» Input
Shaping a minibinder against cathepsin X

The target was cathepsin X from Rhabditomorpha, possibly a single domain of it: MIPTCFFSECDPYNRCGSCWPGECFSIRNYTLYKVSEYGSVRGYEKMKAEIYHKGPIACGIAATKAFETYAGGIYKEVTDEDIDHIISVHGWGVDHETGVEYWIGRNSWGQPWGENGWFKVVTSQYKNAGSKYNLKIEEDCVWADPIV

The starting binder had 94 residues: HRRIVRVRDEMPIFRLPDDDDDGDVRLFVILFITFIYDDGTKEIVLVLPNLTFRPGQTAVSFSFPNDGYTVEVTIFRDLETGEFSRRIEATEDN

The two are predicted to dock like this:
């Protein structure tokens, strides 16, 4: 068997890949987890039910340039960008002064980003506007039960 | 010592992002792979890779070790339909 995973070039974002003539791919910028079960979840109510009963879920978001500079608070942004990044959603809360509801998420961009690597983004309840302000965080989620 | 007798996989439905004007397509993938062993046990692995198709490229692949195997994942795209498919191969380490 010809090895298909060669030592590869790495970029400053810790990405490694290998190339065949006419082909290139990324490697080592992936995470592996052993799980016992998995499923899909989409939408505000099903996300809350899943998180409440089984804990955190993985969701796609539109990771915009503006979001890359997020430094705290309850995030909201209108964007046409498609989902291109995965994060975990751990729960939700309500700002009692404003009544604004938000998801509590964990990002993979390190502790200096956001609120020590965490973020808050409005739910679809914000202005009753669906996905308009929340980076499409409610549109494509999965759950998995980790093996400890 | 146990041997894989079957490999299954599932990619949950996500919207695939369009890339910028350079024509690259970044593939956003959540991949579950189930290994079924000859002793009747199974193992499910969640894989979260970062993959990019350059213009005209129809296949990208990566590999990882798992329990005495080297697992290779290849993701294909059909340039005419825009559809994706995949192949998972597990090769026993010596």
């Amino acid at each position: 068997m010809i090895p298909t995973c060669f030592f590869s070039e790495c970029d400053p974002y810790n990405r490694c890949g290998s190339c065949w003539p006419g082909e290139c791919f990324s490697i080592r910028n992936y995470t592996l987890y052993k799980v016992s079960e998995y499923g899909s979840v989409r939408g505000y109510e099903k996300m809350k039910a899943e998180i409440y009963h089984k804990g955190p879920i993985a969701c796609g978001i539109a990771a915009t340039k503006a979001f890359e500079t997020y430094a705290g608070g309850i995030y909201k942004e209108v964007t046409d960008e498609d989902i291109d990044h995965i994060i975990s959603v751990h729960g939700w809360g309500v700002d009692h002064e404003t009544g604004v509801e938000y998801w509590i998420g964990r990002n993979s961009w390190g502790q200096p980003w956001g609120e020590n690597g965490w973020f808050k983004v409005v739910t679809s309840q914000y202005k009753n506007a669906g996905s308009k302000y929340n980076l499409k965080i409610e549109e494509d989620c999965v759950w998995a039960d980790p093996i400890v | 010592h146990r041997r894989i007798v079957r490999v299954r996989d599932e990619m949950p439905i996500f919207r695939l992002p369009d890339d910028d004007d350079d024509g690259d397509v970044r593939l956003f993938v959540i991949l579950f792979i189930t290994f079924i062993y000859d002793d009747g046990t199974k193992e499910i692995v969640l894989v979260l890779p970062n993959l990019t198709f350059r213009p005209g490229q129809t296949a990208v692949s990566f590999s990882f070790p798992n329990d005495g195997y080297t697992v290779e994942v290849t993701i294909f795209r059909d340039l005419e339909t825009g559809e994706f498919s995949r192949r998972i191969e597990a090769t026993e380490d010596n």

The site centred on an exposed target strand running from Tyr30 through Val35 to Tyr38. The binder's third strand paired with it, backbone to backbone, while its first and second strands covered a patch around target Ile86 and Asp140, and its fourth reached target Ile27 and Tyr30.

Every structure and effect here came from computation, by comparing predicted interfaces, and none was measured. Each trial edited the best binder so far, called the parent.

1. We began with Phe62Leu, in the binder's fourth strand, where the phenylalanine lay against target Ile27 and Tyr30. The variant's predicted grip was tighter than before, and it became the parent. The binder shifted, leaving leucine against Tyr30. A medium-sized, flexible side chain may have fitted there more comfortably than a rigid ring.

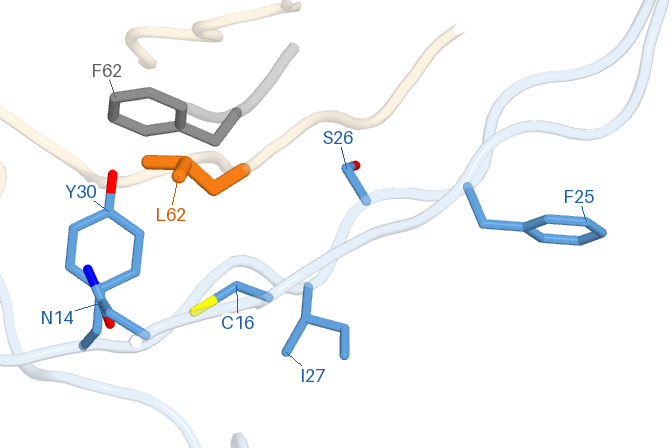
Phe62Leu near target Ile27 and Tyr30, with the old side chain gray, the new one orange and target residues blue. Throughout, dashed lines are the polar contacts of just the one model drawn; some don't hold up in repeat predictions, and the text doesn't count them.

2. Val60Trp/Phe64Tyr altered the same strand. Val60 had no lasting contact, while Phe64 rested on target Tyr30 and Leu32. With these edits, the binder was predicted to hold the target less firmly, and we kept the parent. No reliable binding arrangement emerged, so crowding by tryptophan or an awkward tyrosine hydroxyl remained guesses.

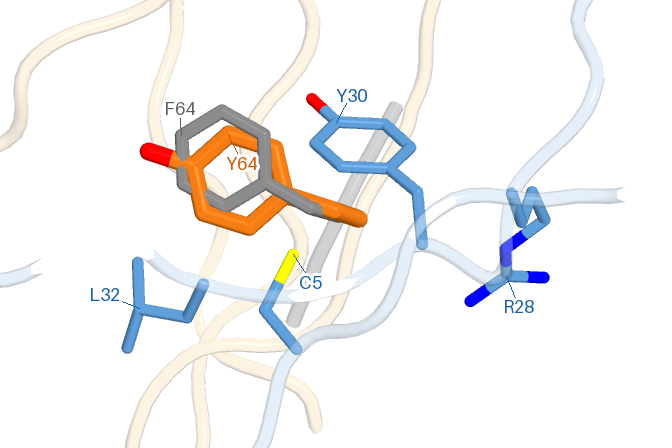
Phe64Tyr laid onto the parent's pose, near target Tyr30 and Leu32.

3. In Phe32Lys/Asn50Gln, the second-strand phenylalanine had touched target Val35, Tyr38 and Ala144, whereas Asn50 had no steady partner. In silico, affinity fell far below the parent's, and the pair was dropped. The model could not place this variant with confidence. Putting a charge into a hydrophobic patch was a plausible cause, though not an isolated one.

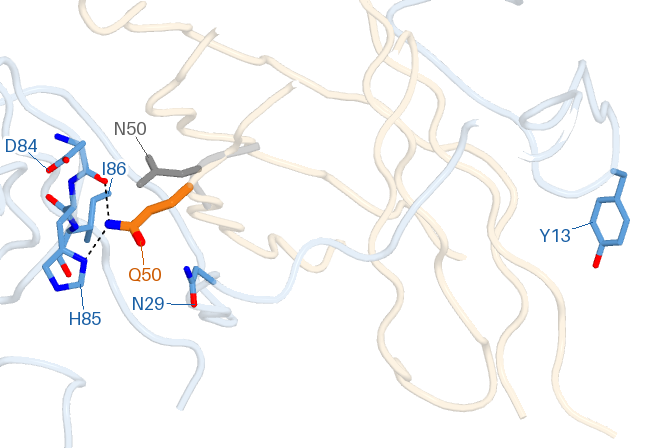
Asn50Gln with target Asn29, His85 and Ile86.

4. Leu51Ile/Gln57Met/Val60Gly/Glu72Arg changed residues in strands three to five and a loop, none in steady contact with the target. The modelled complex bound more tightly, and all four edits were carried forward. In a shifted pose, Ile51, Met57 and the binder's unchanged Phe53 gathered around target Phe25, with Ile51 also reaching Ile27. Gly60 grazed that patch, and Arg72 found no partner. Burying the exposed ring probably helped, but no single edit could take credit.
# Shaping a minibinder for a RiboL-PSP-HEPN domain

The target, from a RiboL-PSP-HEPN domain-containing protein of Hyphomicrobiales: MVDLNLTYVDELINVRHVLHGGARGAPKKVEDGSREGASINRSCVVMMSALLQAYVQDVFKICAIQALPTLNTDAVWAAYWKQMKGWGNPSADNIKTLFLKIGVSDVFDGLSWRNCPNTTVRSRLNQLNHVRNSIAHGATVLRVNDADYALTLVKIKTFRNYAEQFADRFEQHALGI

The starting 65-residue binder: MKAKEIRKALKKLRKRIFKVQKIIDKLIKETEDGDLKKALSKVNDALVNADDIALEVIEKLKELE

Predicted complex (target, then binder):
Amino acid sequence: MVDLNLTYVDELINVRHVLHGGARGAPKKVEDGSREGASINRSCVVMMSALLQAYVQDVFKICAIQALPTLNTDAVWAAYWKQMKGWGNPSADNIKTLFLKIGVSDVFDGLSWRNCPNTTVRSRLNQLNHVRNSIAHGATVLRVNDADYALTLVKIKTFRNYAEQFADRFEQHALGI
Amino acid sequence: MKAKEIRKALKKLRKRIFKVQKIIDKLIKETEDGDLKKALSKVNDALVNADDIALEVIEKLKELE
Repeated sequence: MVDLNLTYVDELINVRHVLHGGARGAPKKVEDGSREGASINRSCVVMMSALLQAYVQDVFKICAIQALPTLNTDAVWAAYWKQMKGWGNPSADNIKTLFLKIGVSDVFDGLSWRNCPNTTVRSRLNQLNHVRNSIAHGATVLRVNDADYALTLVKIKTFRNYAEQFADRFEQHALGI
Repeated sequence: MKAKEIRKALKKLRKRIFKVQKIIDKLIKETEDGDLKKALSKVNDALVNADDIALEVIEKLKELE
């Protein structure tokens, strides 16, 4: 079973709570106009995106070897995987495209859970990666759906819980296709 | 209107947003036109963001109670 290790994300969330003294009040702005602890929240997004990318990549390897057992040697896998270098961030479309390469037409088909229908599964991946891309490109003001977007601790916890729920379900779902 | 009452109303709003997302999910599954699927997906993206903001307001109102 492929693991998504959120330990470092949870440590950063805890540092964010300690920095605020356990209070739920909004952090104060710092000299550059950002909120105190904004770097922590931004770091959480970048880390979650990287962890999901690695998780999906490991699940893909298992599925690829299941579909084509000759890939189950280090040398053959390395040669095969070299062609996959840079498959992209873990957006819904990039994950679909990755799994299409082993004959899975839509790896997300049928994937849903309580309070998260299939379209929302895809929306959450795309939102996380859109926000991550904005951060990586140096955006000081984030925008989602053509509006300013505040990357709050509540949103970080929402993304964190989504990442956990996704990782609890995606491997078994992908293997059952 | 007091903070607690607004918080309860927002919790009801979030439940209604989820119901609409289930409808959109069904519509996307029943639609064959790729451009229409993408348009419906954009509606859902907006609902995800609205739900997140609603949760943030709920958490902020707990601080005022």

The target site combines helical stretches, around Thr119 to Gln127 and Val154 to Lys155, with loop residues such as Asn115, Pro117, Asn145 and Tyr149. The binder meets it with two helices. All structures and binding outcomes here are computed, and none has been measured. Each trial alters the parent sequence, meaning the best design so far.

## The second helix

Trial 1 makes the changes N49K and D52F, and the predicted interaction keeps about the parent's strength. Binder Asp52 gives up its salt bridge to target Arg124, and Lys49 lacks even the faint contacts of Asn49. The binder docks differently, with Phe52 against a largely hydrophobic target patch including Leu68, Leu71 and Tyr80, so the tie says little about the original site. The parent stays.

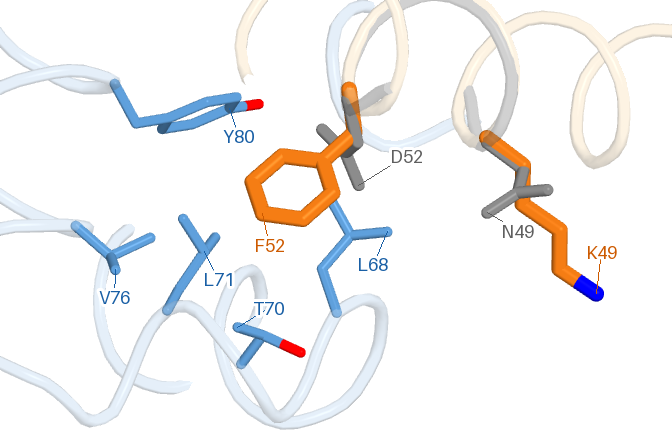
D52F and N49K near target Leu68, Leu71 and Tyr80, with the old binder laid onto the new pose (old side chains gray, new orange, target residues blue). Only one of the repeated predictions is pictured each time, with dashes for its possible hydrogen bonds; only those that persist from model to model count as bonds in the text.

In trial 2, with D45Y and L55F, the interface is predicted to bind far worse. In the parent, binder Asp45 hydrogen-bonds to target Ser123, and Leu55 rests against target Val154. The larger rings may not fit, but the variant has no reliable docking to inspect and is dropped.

» Assignment
In the entries above, identify every line with the string "MKAKEIRKALKKLRKRIFKVQKIIDKLIKETEDGDLKKALSKVNDALVNADDIALEVIEKLKELE".

» Output
The starting 65-residue binder: MKAKEIRKALKKLRKRIFKVQKIIDKLIKETEDGDLKKALSKVNDALVNADDIALEVIEKLKELE
Amino acid sequence: MKAKEIRKALKKLRKRIFKVQKIIDKLIKETEDGDLKKALSKVNDALVNADDIALEVIEKLKELE
Repeated sequence: MKAKEIRKALKKLRKRIFKVQKIIDKLIKETEDGDLKKALSKVNDALVNADDIALEVIEKLKELE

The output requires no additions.